It's a Jungle in There: How Competition and Cooperation in the Brain Shape the Mind (19 page)

Using the terms top-down and bottom-up processing doesn’t fully illuminate the mechanisms they rely on, or at least leaves many questions unanswered. I’ve sketched a way these mechanisms might work—namely, through cooperation and competition among relevant neural representatives. A sketch is just that, however—merely an outline. In science, it’s useful to have sketches or overarching general conceptions of the ways systems work. Ultimately, though, it’s important to work out the details. Toward that aim, the next section is concerned with a phenomenon that reflects top-down and bottom-up processing in a way that has been explained in specific mechanistic terms. As it happens, the model comports with the theme of this book and, indeed, helped inspire it.

The phenomenon I’ll tell you about now is called the
word superiority
effect.
²¹
The procedure used to demonstrate the effect works like this. In one condition, participants (university students, typically) are shown a single letter, such as
d
or
k
, which is immediately covered by a visual mask, such as #$*@. Two letters are shown afterward until the participant indicates which letter
matched the letter he or she thinks was shown before, either the
d
or the
k
. People are pretty good at this. There is, after all, just one letter to perceive initially.

In another condition, the same participant is shown not one letter but four.

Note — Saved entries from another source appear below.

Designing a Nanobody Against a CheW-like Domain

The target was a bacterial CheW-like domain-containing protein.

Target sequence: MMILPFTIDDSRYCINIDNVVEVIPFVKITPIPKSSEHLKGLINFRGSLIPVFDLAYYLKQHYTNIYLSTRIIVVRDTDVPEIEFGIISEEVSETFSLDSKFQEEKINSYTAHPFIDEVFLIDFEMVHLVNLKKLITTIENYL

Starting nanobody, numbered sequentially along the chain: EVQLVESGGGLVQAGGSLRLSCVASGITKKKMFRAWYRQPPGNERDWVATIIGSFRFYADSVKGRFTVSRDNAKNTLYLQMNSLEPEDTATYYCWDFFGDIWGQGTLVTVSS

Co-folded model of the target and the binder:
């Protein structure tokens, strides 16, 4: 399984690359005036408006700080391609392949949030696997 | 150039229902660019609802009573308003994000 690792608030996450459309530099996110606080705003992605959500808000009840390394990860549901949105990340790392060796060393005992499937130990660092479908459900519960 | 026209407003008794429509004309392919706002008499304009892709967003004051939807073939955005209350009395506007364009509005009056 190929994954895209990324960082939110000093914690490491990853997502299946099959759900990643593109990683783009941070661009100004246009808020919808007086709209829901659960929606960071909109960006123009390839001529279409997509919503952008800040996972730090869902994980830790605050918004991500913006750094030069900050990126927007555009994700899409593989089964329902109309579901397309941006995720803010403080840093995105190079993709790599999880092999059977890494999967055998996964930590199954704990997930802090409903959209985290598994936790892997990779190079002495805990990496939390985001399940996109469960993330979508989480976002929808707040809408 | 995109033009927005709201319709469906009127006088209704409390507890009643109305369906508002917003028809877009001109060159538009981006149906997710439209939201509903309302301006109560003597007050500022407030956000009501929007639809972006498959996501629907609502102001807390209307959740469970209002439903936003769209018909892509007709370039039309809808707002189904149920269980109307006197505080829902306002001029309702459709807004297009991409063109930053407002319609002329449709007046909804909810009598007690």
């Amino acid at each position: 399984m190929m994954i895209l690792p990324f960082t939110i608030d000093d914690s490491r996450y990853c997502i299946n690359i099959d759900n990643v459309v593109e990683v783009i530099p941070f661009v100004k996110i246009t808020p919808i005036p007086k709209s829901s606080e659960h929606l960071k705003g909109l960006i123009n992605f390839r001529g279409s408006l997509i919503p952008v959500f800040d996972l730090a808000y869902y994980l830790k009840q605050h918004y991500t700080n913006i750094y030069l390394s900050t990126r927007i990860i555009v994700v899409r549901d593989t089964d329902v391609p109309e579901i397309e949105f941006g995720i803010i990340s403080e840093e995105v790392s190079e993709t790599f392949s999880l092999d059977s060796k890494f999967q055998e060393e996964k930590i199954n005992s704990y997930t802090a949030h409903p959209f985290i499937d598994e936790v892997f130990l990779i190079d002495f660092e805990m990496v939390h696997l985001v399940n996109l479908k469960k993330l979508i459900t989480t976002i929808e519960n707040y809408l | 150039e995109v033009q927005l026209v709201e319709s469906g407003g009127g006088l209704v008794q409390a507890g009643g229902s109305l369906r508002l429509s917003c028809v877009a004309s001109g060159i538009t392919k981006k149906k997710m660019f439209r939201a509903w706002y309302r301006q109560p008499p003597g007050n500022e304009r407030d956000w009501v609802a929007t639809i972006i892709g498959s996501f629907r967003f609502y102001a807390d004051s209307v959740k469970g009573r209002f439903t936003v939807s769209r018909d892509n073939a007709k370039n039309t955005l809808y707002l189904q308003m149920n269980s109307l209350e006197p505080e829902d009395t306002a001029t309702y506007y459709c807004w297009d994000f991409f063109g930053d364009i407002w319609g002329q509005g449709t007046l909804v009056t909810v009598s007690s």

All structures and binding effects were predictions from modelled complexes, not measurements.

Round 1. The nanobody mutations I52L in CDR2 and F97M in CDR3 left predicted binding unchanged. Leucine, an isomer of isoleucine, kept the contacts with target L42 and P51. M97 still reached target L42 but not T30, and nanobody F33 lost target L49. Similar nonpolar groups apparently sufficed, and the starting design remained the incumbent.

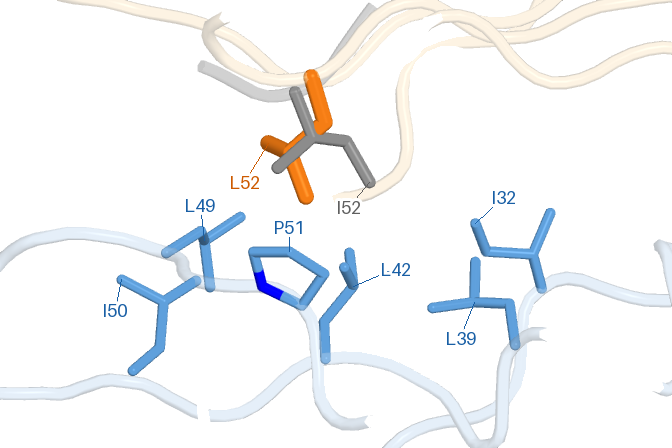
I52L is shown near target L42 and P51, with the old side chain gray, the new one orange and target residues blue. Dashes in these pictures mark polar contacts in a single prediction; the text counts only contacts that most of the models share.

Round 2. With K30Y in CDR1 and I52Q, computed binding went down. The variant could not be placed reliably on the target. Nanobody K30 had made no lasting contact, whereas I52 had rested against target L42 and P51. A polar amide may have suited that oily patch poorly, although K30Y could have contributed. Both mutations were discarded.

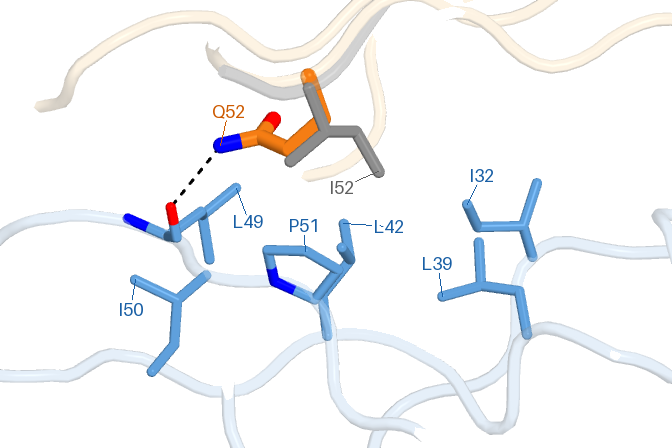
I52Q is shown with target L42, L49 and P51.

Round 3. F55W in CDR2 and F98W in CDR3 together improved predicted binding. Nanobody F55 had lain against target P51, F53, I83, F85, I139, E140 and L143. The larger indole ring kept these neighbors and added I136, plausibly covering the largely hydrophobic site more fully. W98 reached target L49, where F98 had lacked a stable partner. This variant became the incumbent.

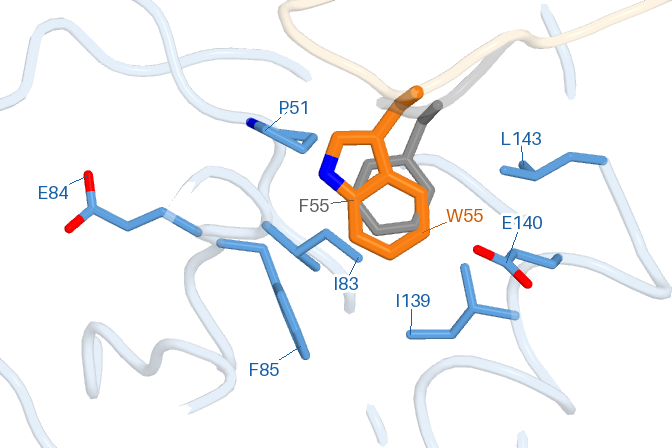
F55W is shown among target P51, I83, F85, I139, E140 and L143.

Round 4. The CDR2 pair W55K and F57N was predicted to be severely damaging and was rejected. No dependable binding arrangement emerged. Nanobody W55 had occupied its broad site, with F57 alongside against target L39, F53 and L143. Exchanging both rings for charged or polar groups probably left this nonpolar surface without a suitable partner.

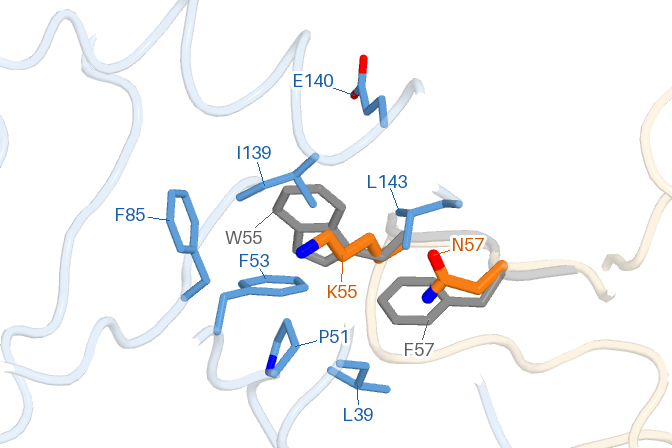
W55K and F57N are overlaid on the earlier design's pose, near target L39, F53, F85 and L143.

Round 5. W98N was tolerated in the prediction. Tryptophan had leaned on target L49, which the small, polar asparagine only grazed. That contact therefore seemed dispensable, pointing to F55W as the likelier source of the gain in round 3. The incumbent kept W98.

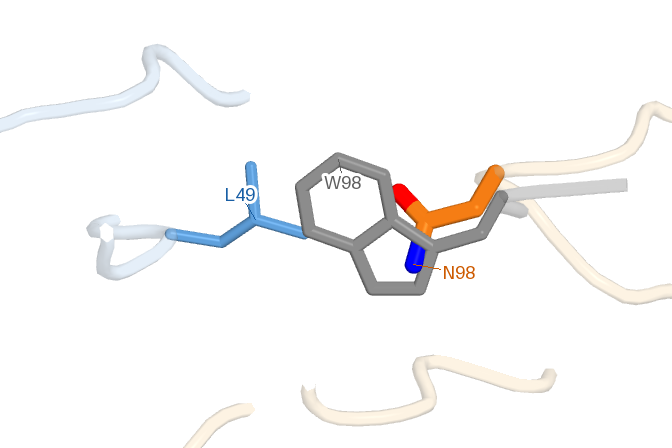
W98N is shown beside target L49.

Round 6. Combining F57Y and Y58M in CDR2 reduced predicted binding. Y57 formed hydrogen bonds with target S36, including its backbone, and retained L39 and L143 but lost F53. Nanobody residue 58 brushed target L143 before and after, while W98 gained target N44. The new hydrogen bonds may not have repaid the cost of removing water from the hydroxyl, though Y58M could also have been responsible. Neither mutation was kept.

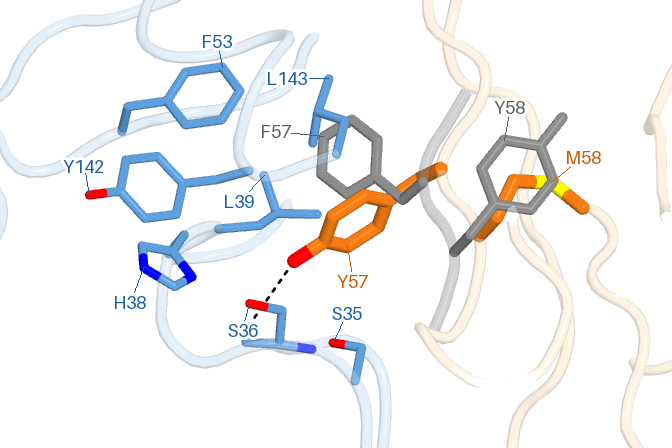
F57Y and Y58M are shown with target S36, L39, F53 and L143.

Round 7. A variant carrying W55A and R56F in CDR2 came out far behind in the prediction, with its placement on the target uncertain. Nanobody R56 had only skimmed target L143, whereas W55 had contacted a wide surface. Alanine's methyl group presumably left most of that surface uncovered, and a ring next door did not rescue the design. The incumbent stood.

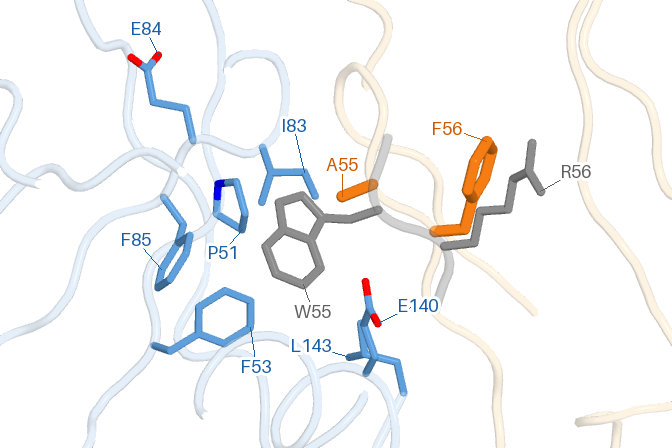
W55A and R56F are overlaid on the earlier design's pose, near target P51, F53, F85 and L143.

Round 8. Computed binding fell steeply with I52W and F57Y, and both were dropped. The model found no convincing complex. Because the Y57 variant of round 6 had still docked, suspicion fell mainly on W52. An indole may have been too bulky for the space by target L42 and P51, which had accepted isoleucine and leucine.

In some cases, the four letters form a word. As in the one-letter case, the letters are masked and then the participant is shown two letters that remain on the screen until s/he indicates which letter appeared before. The test letter is shown at the same serial position as the letter whose identity is being queried, so, as in the one-letter task, there is no uncertainty about where the test letter appeared. Participants do worse in the four-letter condition than in the one-letter condition, which is not surprising since there were, after all, four letters, not just one.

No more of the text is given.